Так думать было приятно.
И чуть-чуть страшно.
Спрашивайте, мальчики, спрашивайте!..
Снова замаячили быль, боль,
Снова рвутся мальчики в пыль, в бой,
Вы их не путайте, не отваживайте -
Спрашивайте, мальчики, спрашивайте!..
А. Галич
Дурацкая, но справедливая шутка: после наших сборов-отплытий-возвращений каменистая Авлида станет плодородной. Соседка-Беотия, жирней жирного, от зависти лопнет. Наверное, поэтому я велел моим свинопасам: ставьте лагерь на отшибе. Где сандалию есть куда поставить. Тут за дальними отмелями — мысок не мысок, загогулина смешная; вот мы и расположились. Суда быстренько перегнали, лежим-кукуем. Ждем у моря погоды. Отсюда в ясный день, говорят, эвбейский берег виден. Милый друг Паламед за сегодня дважды приходил, смотрел в сторону родины. Тоскует небось. Или меня, стервеца, проверяет: не готовлю ли какую пакость?
Ясное дело, готовлю. Не нужен мне берег эвбейский.
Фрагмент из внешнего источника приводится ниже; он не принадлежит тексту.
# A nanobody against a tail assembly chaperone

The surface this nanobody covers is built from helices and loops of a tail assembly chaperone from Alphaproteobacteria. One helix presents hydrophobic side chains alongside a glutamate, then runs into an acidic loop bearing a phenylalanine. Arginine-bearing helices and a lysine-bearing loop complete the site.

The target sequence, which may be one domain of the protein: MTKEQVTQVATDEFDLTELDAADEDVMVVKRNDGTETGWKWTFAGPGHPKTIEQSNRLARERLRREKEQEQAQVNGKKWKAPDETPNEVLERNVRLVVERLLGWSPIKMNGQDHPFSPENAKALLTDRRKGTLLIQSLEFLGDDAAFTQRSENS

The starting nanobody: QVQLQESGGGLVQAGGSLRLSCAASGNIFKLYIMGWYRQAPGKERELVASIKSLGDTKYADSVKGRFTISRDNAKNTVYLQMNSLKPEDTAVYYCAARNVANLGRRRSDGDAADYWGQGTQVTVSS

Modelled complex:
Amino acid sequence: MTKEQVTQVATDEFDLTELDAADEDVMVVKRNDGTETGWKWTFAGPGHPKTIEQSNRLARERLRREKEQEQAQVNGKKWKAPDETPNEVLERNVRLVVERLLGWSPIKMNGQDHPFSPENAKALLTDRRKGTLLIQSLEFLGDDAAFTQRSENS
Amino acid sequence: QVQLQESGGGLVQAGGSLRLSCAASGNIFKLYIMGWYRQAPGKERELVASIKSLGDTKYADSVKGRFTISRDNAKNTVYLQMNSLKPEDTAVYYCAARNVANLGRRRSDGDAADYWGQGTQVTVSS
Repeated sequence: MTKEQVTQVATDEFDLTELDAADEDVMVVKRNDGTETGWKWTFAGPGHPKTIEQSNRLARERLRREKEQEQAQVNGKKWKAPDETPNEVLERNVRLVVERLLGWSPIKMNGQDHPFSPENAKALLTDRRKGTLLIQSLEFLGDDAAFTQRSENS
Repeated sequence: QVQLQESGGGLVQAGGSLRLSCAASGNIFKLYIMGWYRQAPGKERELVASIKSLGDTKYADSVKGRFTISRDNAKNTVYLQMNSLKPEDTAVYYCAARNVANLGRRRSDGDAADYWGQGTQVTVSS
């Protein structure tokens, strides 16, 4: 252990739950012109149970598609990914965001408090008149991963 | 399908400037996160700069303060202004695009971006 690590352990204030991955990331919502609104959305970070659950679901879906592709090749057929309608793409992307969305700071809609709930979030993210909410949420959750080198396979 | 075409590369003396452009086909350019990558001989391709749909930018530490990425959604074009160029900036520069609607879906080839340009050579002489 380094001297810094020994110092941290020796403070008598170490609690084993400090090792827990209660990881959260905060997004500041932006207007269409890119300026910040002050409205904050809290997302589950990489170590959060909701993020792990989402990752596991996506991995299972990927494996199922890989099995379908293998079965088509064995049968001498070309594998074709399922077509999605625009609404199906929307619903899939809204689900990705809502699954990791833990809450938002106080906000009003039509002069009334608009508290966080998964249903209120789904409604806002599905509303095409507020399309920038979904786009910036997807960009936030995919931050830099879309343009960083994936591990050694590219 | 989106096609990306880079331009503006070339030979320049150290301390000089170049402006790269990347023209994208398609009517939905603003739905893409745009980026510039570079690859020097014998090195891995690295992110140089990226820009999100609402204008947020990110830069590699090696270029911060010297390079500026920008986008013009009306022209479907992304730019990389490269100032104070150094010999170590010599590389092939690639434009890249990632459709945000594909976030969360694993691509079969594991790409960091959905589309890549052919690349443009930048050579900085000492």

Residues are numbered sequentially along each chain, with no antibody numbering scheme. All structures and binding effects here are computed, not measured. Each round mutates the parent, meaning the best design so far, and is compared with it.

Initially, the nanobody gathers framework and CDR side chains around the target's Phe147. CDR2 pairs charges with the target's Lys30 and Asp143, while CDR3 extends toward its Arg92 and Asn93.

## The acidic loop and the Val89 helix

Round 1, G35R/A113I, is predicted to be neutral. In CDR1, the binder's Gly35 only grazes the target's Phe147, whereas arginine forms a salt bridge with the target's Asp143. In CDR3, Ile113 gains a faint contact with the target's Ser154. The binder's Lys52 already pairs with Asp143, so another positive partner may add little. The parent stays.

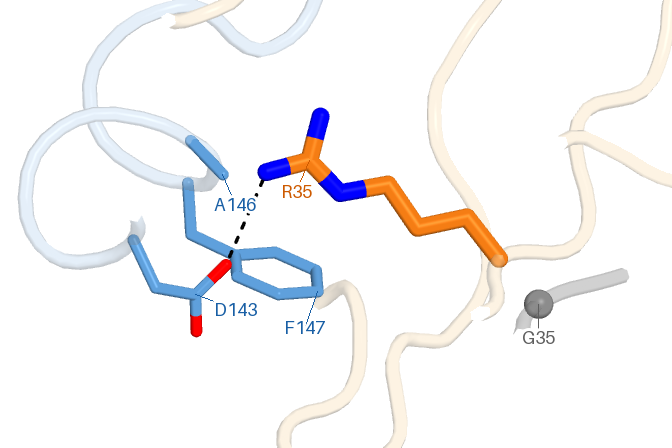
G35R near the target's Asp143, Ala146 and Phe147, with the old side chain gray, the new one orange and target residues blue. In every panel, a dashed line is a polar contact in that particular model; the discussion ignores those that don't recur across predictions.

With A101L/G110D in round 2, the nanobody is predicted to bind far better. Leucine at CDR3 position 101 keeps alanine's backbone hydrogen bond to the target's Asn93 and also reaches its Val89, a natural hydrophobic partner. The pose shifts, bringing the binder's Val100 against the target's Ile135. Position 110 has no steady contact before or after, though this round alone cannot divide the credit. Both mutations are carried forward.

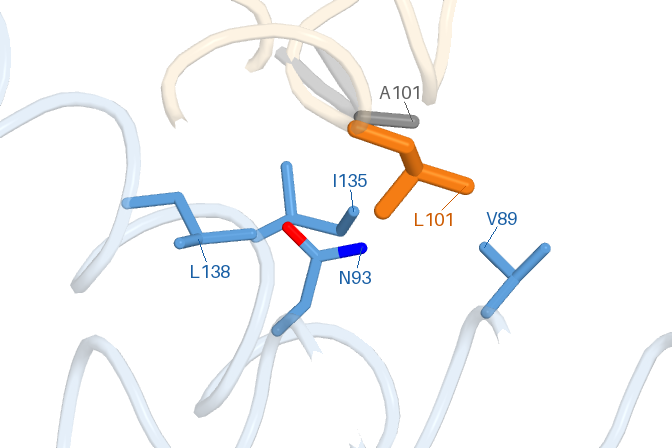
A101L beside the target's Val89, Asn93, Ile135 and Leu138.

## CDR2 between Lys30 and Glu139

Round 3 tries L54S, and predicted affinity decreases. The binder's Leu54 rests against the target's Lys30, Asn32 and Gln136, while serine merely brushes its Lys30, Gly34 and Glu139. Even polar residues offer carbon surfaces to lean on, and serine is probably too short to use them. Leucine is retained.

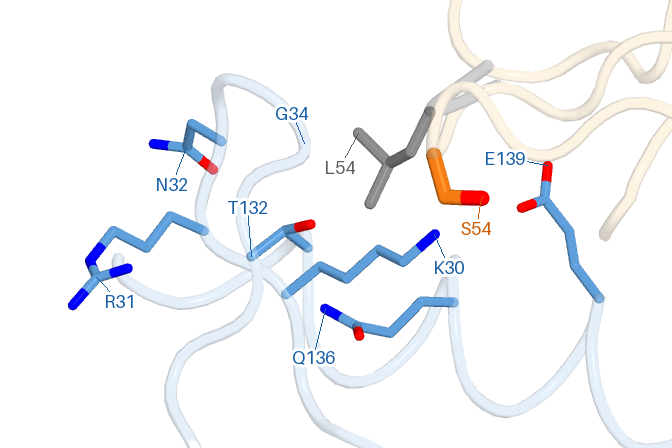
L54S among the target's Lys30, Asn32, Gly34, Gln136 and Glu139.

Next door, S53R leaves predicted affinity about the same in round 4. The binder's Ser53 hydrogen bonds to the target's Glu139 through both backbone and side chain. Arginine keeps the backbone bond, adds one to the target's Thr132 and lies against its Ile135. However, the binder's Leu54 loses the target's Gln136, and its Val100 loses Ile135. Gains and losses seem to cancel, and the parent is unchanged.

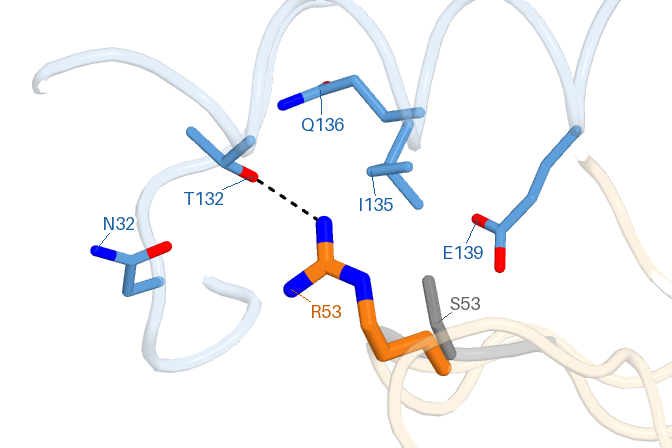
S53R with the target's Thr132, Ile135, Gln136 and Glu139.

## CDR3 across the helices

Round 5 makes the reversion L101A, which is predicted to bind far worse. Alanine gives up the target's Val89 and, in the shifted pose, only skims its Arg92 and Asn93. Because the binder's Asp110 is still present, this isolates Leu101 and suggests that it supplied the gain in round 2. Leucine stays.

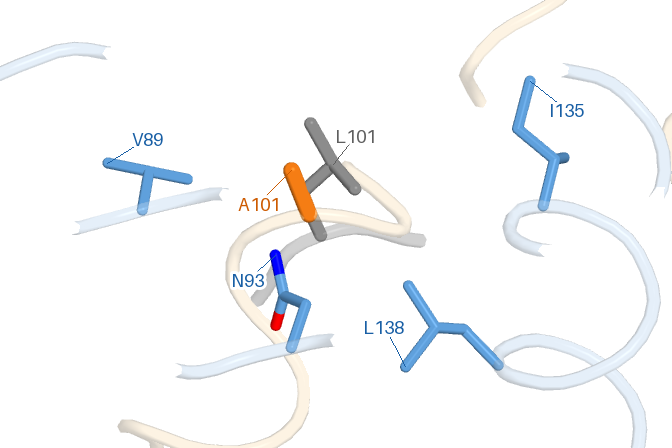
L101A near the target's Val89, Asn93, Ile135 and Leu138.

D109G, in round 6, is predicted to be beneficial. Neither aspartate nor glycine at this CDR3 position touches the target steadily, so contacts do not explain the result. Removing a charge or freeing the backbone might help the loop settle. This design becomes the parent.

Наше дело маленькое: руку под ухо сунул, вот тебе и тайные каверзы. А на спине мне хуже спится. Храпеть начинаю. Давно заметил: лучший способ обидеть родного человечка — обмануть ожидания. Яму на пути вырыли — обойти десятой дорогой; кубок из-под вороватой лапы вовремя убрать.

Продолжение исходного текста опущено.